"Allan Smithee" makes an anonymous stage cameo...
"The first time I met Neal Medlyn was in late October, when I went to a performance in Wooldridge Square called "It's Like We Are Infiltrators." It was the 28th public performance that Medlyn had staged since his debut on the Austin scene six months before (see p.45 for the complete list). Audience size at these self-produced shows varied considerably. At this particular show, for example, my roommate and I were the only ones in attendance. But that didn't stop Medlyn. In the Wooldridge gazebo, Frank Sinatra was on the boom box, COPS was on TV, some guy who I thought was in the show but who was actually just a local drunk nodded off onstage. Medlyn and his friends Michelle Dean, Farris Craddock, Trevor Bissell, and others took turns reading stories, singing songs, and doing little puppet shows. Dean's five-year-old son Jacob was performing that night, too (Jacob's sure-to-be hit is "Boogers on Butts"). The whole thing was a chaotic mess of sensory overload, seemingly random bits of conversation, and occasionally terrific jokes.
"In the car on the way home, my roommate and I talked about how startlingly rough the show had been.
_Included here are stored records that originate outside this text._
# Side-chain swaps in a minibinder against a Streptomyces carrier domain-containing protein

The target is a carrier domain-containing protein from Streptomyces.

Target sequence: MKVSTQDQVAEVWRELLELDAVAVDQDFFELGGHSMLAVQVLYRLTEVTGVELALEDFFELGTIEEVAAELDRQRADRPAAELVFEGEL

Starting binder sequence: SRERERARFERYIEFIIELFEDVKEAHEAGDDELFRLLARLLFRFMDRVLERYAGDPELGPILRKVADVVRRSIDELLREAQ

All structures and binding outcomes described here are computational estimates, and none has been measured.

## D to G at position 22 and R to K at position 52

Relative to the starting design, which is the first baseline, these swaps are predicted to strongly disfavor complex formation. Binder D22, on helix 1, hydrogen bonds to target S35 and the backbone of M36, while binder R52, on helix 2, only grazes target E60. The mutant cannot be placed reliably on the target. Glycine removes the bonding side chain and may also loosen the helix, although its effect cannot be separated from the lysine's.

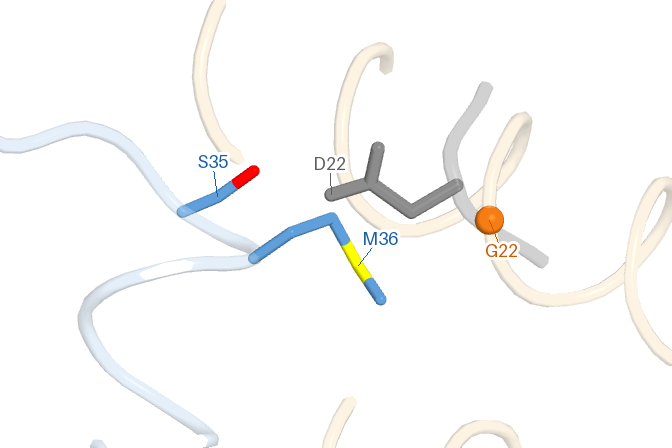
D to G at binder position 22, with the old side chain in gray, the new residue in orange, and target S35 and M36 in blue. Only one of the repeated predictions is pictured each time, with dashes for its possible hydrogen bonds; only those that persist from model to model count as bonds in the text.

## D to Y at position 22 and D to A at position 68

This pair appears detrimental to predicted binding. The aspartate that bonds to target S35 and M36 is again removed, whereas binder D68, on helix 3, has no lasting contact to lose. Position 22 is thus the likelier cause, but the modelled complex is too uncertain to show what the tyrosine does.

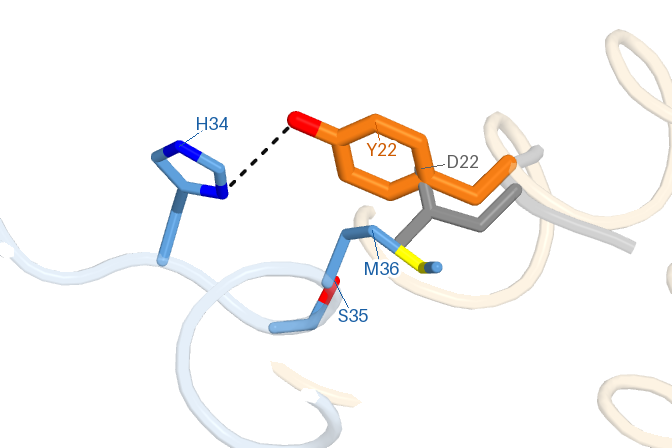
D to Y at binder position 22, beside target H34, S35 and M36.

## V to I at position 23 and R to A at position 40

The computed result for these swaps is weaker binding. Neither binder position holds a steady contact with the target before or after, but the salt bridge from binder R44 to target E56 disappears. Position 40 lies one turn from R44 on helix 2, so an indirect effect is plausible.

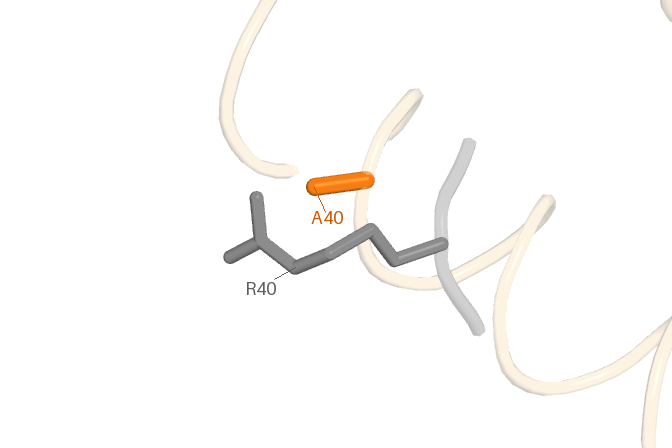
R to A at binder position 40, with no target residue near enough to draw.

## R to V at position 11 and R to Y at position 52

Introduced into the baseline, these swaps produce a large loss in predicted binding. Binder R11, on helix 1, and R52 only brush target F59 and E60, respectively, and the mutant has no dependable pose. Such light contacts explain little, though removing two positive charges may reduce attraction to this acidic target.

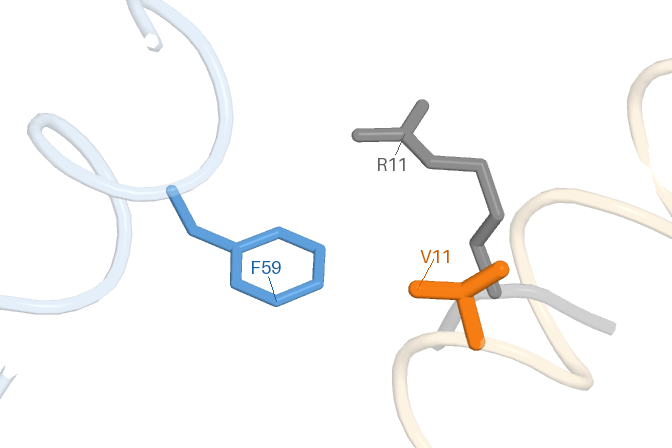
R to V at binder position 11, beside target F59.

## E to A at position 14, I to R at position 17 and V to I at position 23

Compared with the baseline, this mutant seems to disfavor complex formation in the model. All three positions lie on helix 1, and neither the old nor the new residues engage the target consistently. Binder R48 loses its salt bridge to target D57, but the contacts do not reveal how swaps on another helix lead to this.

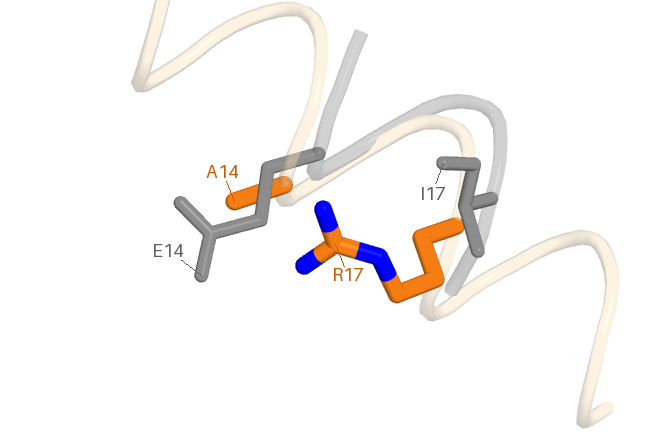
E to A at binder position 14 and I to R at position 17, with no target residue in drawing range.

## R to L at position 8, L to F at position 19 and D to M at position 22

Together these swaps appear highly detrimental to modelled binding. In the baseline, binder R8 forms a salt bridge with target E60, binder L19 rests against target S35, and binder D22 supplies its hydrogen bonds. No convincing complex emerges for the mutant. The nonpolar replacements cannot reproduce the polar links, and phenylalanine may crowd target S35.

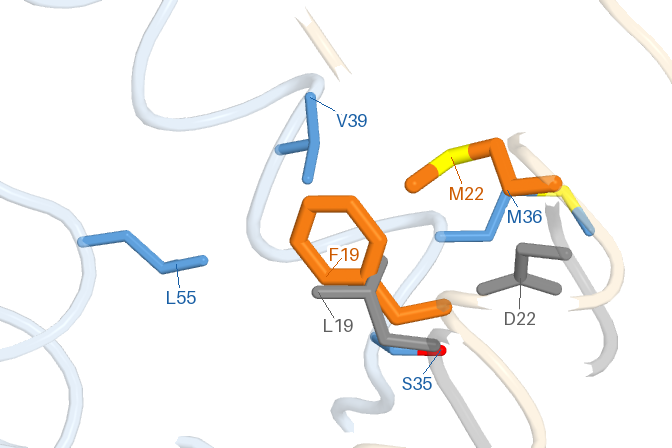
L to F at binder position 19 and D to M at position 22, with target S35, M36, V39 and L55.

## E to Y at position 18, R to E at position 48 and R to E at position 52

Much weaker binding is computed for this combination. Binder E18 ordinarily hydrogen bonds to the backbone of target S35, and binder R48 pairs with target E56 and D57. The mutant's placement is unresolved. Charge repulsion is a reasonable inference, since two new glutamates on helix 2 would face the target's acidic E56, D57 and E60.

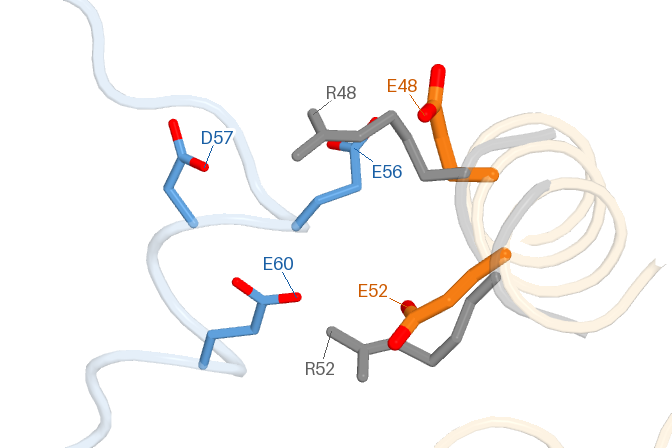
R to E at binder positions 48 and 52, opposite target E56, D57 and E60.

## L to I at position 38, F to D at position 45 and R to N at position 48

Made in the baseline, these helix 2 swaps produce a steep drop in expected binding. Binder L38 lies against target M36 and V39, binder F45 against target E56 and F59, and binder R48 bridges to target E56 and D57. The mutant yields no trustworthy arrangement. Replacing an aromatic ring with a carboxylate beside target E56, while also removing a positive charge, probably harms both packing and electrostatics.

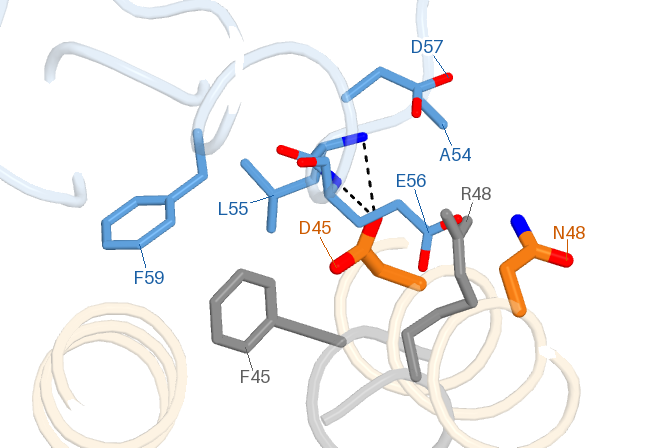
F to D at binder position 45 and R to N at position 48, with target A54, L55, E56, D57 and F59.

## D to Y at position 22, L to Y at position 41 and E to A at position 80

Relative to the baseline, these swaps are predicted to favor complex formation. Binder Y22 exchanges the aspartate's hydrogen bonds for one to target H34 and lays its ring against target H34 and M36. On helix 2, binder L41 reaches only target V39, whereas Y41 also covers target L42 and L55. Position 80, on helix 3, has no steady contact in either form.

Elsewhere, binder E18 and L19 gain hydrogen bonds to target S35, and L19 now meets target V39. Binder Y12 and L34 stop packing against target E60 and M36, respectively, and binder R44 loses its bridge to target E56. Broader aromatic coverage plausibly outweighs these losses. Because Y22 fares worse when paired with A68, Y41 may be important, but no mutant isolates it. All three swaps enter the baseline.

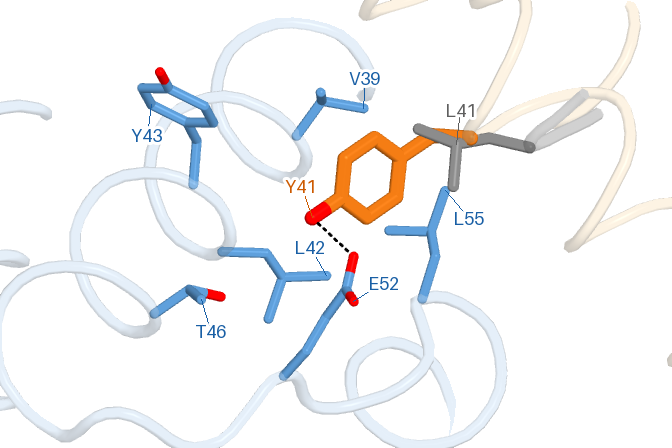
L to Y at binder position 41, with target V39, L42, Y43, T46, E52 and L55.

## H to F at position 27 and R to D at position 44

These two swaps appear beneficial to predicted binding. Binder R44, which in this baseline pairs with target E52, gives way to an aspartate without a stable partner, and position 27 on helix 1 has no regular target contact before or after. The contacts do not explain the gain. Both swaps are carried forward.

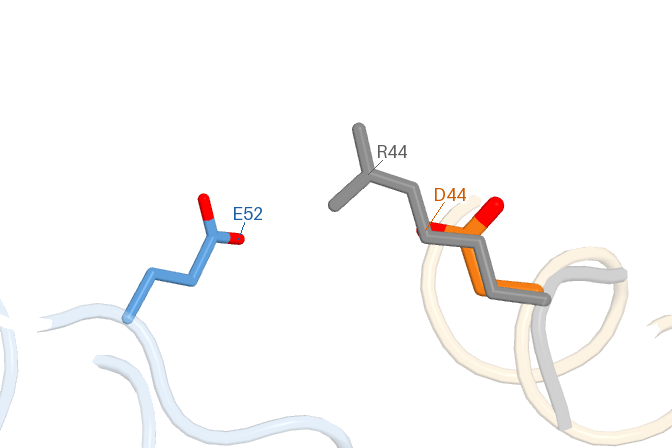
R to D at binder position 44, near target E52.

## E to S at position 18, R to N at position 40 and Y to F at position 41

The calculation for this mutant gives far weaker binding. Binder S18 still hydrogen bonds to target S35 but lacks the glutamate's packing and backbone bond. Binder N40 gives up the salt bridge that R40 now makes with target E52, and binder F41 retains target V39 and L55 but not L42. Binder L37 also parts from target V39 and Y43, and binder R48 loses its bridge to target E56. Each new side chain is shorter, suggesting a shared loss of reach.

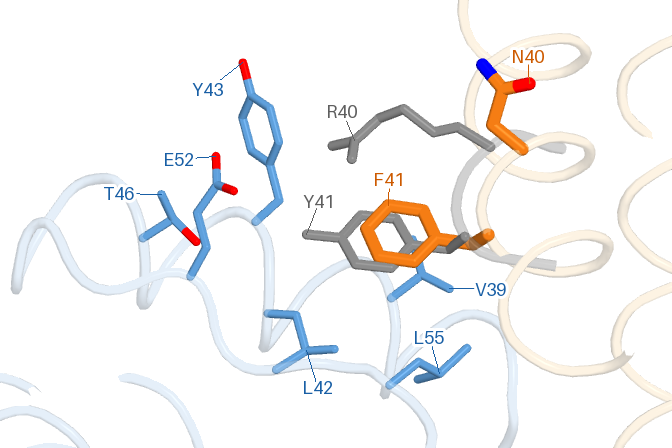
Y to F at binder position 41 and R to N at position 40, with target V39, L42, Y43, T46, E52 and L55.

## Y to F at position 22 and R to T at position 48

Then we started pretending to be one of the puppets in the show, the one who shrieks "I love you!" We also tried to figure out what Medlyn's private life was like based on the snippets of dialogue, which were perverse and endearing and bespoke a profound obsession with trivialities. We decided he was deeply complicated. We also decided he was completely insane. Still, we were full of an odd, profound respect for Medlyn based on the fact that he would perform for just two people. Not including the drunk, the cast outnumbered the audience more than two to one."